Since the early nineties, artists have been self-organising for emancipation from different aspects of oppression at play in digital network technologies such as patriarchy (VNS Matrix, Old Boys Network), proprietorial control (Critical Engineering Working Group, Marc Garrett, Antonio Roberts, Eugenio Tisselli, Piratbyrån), colonialism (Nora Al-Badri & Jan Nikolai Nelles, Looty, Gretta Louw with Warnayaka Art Centre, Mongrel), environmental impacts (Memo Atken, Sarah Friend, Joana Moll, Julian Oliver), and identity-based and bio-oppression (Shu Lea Cheang, Zach Blas, Mary Maggic). Organised in place or by affinity this self-reflexive artistic engagement with tech reveals “the layers of value and politics of cultural heritage”, is shaped to local and trans-local cultural needs and enquiries, and generates strategies to mitigate potential harms.

The sustainability of digitising artwork requires a holistic approach informed by distributed communities of peers who together can consider environmental, technological, and social factors and create a more sustainable and equitable digital art ecosystem for the future.
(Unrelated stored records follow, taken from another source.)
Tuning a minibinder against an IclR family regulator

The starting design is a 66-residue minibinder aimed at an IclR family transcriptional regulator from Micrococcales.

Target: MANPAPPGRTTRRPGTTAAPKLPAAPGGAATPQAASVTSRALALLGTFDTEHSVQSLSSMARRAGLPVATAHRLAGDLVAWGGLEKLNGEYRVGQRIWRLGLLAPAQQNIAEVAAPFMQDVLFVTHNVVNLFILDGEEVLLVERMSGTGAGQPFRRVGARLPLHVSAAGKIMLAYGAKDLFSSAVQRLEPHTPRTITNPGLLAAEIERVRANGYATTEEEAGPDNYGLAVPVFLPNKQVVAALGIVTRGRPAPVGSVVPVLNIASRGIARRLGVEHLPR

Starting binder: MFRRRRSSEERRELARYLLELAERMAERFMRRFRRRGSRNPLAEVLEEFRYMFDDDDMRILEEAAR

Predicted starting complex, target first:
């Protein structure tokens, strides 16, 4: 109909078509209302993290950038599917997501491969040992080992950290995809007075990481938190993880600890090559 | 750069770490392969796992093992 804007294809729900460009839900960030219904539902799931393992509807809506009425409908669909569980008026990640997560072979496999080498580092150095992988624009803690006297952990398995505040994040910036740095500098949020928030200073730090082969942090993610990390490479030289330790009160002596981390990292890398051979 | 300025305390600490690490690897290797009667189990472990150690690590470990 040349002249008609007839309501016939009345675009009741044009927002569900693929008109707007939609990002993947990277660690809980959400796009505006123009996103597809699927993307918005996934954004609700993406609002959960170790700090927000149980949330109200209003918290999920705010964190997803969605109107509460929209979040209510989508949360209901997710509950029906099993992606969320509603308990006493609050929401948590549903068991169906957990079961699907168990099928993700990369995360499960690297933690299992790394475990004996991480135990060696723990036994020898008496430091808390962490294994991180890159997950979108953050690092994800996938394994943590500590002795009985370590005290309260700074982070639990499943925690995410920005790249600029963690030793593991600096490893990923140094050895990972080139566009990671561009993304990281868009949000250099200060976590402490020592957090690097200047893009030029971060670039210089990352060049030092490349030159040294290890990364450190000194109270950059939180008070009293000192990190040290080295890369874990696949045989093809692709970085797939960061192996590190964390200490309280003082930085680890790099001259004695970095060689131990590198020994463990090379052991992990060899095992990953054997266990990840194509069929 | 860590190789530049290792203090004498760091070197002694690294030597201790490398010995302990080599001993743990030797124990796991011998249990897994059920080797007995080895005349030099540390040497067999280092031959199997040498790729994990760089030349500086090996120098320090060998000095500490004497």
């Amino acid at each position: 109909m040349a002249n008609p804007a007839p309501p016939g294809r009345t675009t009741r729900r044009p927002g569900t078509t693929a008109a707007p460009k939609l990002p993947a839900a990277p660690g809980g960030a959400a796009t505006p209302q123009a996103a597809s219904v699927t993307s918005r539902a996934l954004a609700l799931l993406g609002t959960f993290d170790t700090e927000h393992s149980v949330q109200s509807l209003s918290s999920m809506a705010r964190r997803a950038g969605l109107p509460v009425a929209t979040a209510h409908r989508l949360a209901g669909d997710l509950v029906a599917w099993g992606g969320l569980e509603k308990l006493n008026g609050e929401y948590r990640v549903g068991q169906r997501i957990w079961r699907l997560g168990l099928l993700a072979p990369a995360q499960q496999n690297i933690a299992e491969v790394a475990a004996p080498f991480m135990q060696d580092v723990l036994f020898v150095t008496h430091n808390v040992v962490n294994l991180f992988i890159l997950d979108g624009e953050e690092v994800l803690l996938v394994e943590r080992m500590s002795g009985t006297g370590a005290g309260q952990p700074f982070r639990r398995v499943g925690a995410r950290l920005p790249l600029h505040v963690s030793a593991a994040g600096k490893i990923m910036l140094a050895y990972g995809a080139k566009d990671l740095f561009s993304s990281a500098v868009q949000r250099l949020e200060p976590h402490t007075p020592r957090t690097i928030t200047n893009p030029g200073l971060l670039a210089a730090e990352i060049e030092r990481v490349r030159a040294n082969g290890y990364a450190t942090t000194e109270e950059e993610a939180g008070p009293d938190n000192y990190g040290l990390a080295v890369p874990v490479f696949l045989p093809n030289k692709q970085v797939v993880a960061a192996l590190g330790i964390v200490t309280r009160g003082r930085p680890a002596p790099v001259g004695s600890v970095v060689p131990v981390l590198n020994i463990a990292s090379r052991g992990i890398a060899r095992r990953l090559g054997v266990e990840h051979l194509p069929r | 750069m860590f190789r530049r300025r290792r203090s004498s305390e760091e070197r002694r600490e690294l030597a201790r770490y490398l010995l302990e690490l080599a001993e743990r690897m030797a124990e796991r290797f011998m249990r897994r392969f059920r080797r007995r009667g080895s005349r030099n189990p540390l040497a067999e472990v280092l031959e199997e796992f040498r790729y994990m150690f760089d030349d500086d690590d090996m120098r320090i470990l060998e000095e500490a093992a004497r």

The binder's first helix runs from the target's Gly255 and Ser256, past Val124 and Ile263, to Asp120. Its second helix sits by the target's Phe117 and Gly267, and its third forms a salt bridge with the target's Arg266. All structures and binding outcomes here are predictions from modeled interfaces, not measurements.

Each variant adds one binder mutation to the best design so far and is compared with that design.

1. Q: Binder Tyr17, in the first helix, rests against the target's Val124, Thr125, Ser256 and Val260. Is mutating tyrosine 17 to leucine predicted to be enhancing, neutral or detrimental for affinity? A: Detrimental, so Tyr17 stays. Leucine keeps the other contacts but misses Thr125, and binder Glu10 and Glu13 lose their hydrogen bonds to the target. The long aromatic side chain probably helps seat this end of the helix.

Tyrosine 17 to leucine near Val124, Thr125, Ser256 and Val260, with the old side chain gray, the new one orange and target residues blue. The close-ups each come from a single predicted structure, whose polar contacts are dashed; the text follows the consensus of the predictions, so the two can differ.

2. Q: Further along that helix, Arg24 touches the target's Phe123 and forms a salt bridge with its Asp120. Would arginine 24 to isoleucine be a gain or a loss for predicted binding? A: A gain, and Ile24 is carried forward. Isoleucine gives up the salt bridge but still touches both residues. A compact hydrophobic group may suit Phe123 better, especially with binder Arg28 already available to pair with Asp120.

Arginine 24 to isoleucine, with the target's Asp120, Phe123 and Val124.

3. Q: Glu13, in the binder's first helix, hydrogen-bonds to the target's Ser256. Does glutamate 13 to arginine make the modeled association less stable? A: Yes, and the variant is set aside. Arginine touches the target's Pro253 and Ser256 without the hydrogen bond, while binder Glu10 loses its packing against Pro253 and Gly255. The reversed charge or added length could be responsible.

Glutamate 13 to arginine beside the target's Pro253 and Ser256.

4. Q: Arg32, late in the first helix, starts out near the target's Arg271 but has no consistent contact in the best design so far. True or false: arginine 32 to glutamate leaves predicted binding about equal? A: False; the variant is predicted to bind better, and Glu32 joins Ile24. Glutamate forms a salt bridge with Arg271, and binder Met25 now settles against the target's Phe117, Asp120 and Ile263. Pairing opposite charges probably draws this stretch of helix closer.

Are digital exhibitions better for the environment than classical ones?
 
Digital exhibitions may decrease the resource-intensive aspects of traditional exhibitions, such as transportation, printing, and physical infrastructure. However, the sustainability of digital exhibitions depends on a complex array of factors like energy sources, e-waste management, the carbon footprint of data centres, and the eco-social harm done by the extraction of raw materials often in the Global South. Projects like The Networked Condition, produced by a group of conscientious UK digital arts organisations concerned with exactly this issue are now looking at the “often-hidden environmental impact of the creation and delivery of artworks using digital technology”. They have created a tool to help people plan their live-streamed events, digital artworks or digital events with their carbon footprint in mind.
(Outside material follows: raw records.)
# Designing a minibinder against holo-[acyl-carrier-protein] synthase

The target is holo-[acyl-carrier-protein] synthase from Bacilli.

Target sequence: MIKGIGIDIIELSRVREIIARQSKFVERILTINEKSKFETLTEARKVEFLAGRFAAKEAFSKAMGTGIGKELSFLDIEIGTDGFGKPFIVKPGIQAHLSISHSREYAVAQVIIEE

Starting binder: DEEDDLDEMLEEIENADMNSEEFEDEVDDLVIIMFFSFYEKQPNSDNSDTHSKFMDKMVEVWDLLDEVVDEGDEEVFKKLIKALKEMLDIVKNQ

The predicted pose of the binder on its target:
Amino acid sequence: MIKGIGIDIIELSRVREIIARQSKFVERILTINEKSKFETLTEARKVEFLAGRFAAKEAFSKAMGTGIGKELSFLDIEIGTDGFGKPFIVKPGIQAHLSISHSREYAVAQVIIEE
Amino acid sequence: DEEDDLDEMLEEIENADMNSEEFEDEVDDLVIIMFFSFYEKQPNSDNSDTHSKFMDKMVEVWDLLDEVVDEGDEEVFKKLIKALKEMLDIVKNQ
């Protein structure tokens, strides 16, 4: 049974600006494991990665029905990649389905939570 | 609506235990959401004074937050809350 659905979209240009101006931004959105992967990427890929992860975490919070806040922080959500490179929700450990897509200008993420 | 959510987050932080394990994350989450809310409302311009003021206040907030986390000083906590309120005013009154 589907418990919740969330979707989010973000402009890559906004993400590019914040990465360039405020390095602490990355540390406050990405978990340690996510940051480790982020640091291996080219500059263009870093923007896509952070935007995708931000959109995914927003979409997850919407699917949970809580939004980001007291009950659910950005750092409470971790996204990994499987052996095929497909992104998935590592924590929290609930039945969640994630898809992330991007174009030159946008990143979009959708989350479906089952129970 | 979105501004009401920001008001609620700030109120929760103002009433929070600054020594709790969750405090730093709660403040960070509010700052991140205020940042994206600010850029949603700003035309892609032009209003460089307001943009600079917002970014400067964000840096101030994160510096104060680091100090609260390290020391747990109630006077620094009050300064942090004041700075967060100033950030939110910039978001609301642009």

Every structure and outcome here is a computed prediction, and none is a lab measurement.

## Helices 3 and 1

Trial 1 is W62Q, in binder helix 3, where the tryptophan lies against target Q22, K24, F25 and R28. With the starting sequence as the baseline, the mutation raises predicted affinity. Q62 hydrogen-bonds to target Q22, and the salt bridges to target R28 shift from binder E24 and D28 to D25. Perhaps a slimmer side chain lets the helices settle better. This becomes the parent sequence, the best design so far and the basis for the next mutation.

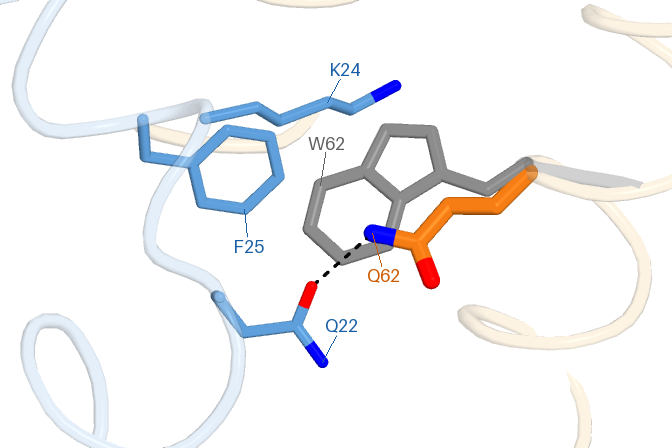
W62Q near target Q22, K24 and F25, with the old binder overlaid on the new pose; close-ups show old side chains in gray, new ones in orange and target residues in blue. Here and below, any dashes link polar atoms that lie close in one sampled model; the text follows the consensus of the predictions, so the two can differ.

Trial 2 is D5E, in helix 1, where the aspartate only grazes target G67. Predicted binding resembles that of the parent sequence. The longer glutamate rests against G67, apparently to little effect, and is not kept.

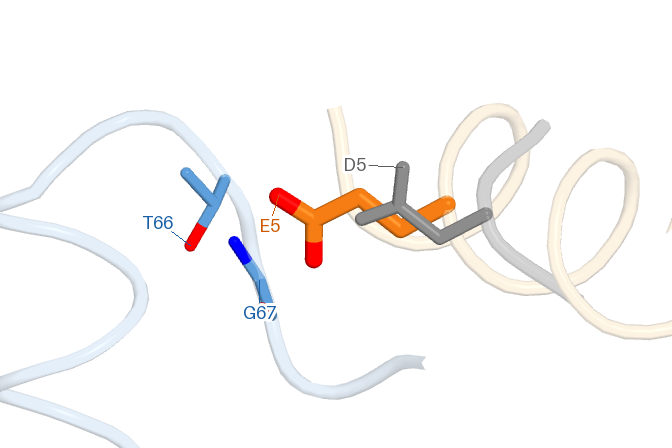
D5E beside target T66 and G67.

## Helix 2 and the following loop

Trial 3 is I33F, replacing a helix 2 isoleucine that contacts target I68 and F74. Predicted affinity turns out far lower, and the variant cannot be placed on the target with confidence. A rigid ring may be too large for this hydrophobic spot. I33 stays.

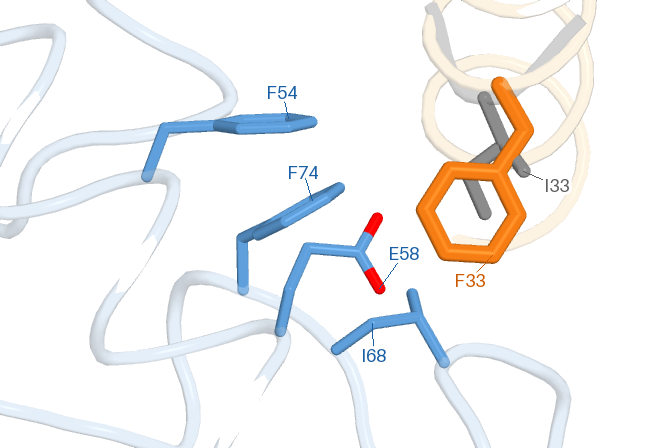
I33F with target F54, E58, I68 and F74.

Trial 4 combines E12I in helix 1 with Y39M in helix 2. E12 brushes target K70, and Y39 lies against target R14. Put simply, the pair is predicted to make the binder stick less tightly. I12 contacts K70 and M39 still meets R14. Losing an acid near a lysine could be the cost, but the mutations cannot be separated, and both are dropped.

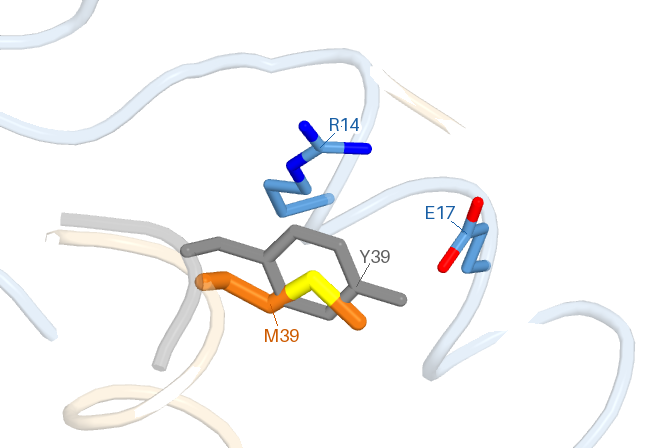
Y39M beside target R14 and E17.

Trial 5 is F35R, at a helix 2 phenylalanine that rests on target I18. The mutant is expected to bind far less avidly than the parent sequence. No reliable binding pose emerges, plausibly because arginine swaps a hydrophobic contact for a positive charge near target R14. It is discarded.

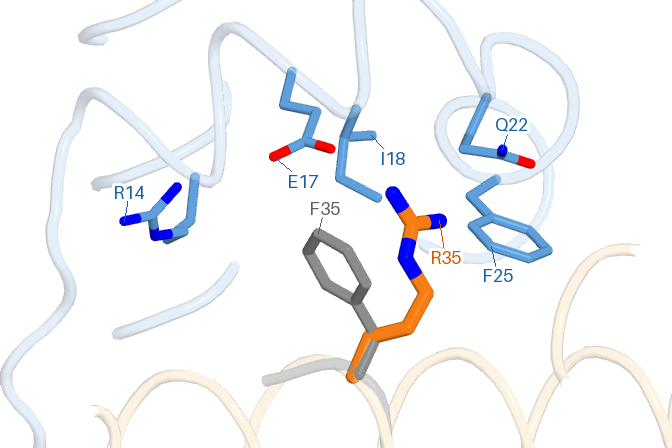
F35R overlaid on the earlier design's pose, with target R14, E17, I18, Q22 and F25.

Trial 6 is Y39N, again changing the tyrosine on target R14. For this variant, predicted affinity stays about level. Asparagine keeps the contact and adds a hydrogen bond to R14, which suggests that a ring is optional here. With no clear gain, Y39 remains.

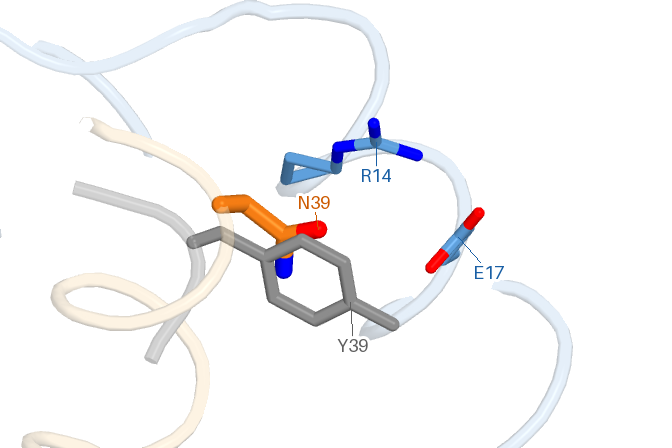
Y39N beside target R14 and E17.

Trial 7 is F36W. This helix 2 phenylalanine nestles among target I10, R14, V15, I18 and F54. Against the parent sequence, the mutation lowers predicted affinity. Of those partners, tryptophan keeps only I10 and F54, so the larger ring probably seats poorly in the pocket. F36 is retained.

Fundamentally though, it would be better for the environment if all global economies did not operate on profit and growth models reliant on fossil fuels, the exploitation of all earth's resources, and the annihilation of cultures that circulate value in different ways. I agree with the Sunlight Doesn’t Need a Pipeline (SDNP) coalition led by Dani Admiss that the climate emergency is as much a social and political problem, as an environmental one. Therefore, if we are interested in the environmental impact of arts it might be better to ask "by who and for whom is the art made?" to shift attention from the commodity value of art in both digital and “traditional” spheres. Art that agitates against harmful social and economic systems, and instead cares for and generates value in and for communities. The SDNP’s holistic and ever-growing decarbonisation plan for the art sector and beyond provides an excellent example of how this might look.
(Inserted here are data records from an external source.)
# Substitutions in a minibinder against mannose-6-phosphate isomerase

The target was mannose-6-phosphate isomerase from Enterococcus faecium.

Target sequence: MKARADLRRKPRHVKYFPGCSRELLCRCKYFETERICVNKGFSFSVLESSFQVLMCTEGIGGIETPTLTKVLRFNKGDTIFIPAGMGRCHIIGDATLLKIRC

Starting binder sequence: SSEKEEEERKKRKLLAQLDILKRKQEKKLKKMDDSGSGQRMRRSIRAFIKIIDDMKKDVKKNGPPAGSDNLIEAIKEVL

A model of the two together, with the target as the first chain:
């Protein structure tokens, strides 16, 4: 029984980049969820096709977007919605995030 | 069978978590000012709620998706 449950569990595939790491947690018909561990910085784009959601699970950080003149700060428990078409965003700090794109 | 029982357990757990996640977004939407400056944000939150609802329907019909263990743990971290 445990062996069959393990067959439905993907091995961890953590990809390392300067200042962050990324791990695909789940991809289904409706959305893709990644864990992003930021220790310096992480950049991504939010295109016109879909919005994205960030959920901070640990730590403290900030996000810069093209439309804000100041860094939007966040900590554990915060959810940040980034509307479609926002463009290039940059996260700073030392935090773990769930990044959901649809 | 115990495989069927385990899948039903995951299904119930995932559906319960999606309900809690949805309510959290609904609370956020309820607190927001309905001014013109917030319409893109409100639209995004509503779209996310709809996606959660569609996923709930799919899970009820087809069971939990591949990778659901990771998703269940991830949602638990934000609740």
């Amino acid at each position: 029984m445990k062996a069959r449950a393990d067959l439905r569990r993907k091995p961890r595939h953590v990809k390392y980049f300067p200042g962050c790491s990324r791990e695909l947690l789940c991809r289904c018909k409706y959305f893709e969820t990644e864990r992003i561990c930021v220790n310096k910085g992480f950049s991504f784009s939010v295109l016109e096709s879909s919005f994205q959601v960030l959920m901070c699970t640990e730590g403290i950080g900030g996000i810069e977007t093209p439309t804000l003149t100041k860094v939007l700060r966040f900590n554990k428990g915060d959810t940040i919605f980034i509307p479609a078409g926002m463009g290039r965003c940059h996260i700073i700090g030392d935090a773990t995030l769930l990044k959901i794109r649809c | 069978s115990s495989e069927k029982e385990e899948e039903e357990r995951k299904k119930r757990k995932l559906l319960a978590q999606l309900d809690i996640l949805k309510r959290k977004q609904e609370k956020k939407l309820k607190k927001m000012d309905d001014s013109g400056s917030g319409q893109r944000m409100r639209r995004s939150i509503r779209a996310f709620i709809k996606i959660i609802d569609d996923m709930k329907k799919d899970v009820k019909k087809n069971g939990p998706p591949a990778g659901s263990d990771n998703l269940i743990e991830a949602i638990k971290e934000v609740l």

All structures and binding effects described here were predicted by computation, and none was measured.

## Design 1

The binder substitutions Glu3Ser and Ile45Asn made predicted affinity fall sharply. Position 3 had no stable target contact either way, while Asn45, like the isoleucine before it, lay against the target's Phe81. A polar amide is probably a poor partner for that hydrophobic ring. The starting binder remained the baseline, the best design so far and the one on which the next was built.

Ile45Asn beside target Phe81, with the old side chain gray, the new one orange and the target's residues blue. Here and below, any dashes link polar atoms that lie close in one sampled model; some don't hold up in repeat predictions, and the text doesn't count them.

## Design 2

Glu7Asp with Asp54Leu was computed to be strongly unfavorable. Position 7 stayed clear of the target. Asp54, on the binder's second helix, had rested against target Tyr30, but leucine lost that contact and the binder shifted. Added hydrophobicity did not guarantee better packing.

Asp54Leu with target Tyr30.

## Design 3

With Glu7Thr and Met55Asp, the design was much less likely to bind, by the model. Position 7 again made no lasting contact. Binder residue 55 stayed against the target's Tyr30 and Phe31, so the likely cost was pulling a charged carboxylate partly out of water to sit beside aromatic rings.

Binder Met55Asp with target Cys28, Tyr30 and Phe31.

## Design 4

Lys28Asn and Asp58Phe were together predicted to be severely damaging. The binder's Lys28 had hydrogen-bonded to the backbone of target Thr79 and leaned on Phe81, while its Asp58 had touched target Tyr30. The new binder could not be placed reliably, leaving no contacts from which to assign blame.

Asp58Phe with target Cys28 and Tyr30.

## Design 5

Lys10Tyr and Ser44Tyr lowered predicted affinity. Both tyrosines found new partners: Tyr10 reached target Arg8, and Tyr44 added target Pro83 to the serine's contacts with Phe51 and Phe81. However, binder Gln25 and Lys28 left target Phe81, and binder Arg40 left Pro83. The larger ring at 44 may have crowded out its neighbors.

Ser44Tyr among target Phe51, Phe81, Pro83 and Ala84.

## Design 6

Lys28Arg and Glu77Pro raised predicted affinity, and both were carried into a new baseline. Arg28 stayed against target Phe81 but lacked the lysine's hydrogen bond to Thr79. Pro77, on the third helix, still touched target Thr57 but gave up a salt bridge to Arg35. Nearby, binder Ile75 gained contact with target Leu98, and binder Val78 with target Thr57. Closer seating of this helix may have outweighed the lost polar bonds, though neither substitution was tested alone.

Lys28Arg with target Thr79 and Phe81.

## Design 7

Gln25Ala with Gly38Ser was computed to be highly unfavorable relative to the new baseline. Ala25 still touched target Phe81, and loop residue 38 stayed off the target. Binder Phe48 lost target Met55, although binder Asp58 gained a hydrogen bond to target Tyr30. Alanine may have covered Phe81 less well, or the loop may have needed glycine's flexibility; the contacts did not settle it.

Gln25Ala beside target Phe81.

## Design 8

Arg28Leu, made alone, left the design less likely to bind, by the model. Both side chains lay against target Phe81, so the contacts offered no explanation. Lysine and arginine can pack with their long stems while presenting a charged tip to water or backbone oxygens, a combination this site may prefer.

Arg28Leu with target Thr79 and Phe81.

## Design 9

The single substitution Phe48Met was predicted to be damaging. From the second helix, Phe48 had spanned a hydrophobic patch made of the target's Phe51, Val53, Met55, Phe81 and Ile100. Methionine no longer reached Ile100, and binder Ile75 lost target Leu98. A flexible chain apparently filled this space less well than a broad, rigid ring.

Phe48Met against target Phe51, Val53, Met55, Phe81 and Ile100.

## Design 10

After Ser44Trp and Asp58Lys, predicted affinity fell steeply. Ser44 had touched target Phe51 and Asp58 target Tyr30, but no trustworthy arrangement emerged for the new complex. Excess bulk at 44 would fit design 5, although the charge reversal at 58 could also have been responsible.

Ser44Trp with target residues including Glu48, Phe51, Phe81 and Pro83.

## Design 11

Ruth Catlow © Fiona Hanson Ruth Catlow Fiona Hanson
Ruth Catlow is an artist/researcher/curator of emancipatory network cultures, practices and poetics. She is Co-Director of Furtherfield for art, technology and eco-social change, and Co-Principal Investigator at Serpentine Galleries Blockchain Lab. She specialises in critical group-driven discovery and playful co-creation that embraces more than human interests for fairer and more connected cultural ecologies and economies. Projects include: Larps for planetary-scale interspecies justice; the CultureStake app for collective cultural decision-making using QV on the blockchain; books such as “Radical Friends - Decentralised Autonomous Organisations and the Arts (2022)” and “Artists Re:thinking the Blockchain (2017)”.